Female founders mission to London

Published December 31st 2017 in News , Photographer Stories by Jannah Dryden

Female founders mission to London

I could give you a day in day out account of the truth bombs and the hilarity of the mission but that would take a few hours and I would probably need to lay down on a lounge.

At the end of November 2017 I was suddenly packing my bags, off on a mission to London where I would meet up with 10 other Aussie women in tech (none of which I knew) off the back of a rando Advance Queensland funding application that I had decided to apply for, which I had stumbled across when I was stalking someones personal Facebook page.

That’s a mouthful. Hang in there.

I smashed out the application in about an hour, forgot about it’s existence like every other funding application I was NEVER successful for and then gave a resounding WTF when the email came through with word that I was in. 1 of 5 in Queensland. From 106 applications.

But if you’re a female in business you can probably imagine the little internal ‘imposter syndrome’ I have (I call her Narelle) laying on my bed during the pack saying; “Geez, they must have really been scraping the bottom of the barrel when they selected you Jannah”

To be fair I did a huge ‘adult’ thing before I embarked on this particular trip. I got my affairs in order and did a will. I’m not sure if I subconsciously had a distorted belief that I was going to actually live forever but there’s nothing better to kick you into an existential crisis than doing a will. It’s basically making a legal commitment to dying.

I was convinced I was going to die on this trip. Looking back now it seriously makes me laugh and cry. Laugh at the unnecessary anxiety and fear and cry because the truth is, a big part of me did actually die on the mission and for that I am forever thankful.

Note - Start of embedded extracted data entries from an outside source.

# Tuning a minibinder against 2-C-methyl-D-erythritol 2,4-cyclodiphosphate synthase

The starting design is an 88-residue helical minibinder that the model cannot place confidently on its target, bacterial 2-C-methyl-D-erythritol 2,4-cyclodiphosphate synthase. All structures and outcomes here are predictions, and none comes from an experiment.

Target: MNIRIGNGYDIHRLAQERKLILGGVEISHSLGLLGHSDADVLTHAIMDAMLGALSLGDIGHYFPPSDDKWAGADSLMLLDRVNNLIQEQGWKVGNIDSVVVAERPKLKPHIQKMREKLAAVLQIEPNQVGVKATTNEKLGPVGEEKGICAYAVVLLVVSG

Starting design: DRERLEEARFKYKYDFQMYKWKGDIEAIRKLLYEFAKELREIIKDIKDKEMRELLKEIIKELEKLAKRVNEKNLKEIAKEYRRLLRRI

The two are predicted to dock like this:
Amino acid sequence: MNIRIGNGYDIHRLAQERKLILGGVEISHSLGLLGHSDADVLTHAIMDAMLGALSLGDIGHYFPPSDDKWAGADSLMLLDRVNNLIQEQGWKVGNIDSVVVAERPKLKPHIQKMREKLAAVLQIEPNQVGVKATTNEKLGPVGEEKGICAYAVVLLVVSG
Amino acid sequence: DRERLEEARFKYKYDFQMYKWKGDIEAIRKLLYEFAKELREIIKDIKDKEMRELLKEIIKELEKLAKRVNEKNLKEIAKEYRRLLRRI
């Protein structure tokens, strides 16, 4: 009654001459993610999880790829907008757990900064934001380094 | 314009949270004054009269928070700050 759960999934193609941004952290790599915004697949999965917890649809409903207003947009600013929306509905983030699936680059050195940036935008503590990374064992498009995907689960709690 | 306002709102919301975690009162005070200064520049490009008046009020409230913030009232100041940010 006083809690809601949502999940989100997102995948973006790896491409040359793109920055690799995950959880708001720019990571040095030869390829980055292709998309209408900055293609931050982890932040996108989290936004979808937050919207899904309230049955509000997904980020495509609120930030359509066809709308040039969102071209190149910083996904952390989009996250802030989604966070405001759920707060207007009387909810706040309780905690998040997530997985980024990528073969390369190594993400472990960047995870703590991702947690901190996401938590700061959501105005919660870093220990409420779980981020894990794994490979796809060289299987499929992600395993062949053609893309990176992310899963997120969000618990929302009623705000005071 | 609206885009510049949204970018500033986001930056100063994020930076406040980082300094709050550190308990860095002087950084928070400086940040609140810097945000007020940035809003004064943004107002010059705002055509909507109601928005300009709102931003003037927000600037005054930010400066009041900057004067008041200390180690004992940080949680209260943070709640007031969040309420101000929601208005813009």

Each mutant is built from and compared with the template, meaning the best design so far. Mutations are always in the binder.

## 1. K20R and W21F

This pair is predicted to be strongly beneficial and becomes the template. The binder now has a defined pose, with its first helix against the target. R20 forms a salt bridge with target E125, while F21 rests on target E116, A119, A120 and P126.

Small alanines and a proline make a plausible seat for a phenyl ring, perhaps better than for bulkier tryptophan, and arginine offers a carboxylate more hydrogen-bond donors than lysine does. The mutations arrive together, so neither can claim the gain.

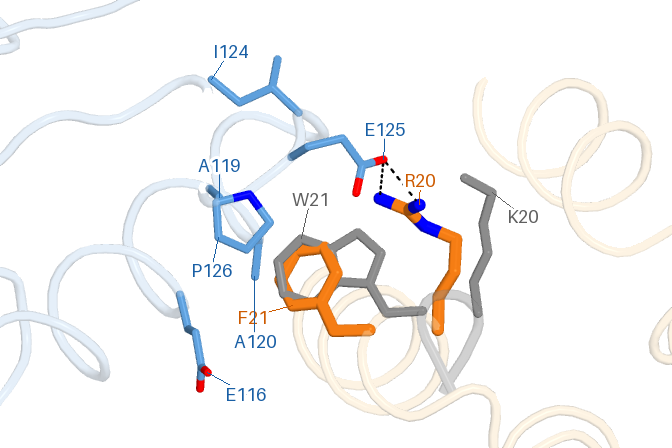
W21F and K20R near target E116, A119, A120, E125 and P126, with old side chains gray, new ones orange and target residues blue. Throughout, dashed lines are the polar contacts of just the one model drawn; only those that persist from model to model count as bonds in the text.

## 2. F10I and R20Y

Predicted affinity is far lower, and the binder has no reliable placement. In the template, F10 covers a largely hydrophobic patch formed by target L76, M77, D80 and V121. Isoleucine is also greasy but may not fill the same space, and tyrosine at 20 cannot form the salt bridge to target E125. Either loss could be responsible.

I could give you a day in day out account of the truth bombs and the hilarity of the mission but that would take a few hours and I would probably need to lay down on a lounge.

Analogy? It’s like representing your school for high jump. And then realising how shit you are at high jumping. But you’re not going there to compete against anyone, it's a beautiful mix of high jumpers at every stage. There’s high jump coaches, reps from high jump schools, someone who builds high jump rigs, people who high jump with unique techniques and then that one high jump prodigy. The mix of women on this trip I swear to god you couldn't script it. I'm still in hysterics.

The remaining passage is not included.